◆ TASK GOAL: Where the word "predicted" occurs in a line of the listing below, copy that line.

◆ DATASET EXCERPTS:
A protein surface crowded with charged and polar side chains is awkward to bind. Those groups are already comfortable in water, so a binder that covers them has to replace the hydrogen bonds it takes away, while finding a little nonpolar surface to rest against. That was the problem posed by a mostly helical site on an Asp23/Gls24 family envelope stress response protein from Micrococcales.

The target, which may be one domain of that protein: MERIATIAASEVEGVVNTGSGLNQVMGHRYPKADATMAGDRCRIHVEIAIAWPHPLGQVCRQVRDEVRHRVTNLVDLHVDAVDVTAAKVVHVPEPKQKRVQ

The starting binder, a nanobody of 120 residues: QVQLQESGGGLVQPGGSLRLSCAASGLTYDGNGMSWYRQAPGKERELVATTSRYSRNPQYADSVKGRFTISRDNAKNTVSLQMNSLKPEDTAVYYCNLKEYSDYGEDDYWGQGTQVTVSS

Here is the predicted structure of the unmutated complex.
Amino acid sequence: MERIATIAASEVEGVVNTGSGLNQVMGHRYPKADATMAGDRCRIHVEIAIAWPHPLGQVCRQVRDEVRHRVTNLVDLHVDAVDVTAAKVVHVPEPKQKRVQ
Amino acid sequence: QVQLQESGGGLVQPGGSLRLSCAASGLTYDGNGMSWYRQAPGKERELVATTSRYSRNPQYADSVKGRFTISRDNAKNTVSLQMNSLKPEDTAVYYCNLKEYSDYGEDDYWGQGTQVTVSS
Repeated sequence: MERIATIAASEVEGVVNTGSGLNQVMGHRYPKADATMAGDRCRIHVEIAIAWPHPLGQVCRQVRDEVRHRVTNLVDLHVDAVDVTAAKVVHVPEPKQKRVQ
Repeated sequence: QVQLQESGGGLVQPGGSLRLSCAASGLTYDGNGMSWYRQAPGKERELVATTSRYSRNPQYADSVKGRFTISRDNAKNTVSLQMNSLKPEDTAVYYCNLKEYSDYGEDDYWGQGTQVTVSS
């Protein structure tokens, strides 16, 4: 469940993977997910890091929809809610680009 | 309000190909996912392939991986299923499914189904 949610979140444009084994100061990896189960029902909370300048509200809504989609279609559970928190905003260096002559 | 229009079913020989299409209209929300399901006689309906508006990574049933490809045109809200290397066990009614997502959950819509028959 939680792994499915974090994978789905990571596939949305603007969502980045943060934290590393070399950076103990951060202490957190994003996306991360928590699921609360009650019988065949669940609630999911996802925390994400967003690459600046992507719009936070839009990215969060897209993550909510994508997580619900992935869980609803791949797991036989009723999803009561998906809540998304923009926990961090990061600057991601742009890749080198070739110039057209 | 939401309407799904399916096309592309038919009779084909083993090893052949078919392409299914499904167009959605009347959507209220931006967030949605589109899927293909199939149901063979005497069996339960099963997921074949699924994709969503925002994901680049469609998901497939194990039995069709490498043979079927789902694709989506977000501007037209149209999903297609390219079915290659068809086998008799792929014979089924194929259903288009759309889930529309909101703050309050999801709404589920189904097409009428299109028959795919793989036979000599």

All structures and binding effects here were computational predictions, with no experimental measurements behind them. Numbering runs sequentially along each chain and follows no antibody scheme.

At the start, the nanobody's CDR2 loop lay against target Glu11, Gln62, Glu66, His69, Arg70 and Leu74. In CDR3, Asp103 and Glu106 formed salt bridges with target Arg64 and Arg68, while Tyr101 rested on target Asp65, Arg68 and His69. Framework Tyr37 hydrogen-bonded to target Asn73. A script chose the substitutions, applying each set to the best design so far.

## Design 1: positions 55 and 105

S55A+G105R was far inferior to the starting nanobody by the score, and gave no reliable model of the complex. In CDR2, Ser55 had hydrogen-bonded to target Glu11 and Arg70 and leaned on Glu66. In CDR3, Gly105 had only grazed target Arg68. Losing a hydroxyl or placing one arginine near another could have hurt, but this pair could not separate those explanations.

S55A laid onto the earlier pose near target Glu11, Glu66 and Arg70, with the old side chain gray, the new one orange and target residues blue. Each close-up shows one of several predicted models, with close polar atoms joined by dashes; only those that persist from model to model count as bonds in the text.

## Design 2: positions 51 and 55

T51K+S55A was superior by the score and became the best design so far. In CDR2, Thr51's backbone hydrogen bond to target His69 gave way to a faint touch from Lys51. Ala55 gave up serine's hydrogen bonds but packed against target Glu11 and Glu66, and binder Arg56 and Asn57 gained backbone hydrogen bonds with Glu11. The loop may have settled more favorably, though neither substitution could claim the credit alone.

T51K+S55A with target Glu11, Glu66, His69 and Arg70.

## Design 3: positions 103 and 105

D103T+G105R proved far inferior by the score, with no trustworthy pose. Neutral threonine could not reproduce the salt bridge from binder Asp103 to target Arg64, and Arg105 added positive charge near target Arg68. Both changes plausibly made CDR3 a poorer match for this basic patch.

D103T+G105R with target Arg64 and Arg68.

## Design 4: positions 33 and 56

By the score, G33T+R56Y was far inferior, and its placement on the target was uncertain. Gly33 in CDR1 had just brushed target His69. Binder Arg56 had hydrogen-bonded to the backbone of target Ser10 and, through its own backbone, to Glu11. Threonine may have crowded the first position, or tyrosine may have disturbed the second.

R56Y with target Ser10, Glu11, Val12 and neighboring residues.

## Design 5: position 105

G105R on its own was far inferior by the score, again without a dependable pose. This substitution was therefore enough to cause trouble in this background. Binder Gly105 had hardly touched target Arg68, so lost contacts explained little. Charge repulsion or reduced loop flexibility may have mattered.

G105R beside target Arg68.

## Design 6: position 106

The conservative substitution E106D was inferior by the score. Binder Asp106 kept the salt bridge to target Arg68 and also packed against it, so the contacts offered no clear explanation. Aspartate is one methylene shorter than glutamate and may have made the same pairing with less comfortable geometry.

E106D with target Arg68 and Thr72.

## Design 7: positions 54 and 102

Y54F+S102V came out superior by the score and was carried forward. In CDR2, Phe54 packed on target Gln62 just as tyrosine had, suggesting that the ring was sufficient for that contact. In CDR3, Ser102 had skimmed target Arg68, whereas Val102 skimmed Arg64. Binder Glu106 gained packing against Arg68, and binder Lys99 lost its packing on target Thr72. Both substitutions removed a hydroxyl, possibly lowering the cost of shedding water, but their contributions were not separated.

◆ WRITTEN SOLUTION:
Here is the predicted structure of the unmutated complex.
S55A laid onto the earlier pose near target Glu11, Glu66 and Arg70, with the old side chain gray, the new one orange and target residues blue. Each close-up shows one of several predicted models, with close polar atoms joined by dashes; only those that persist from model to model count as bonds in the text.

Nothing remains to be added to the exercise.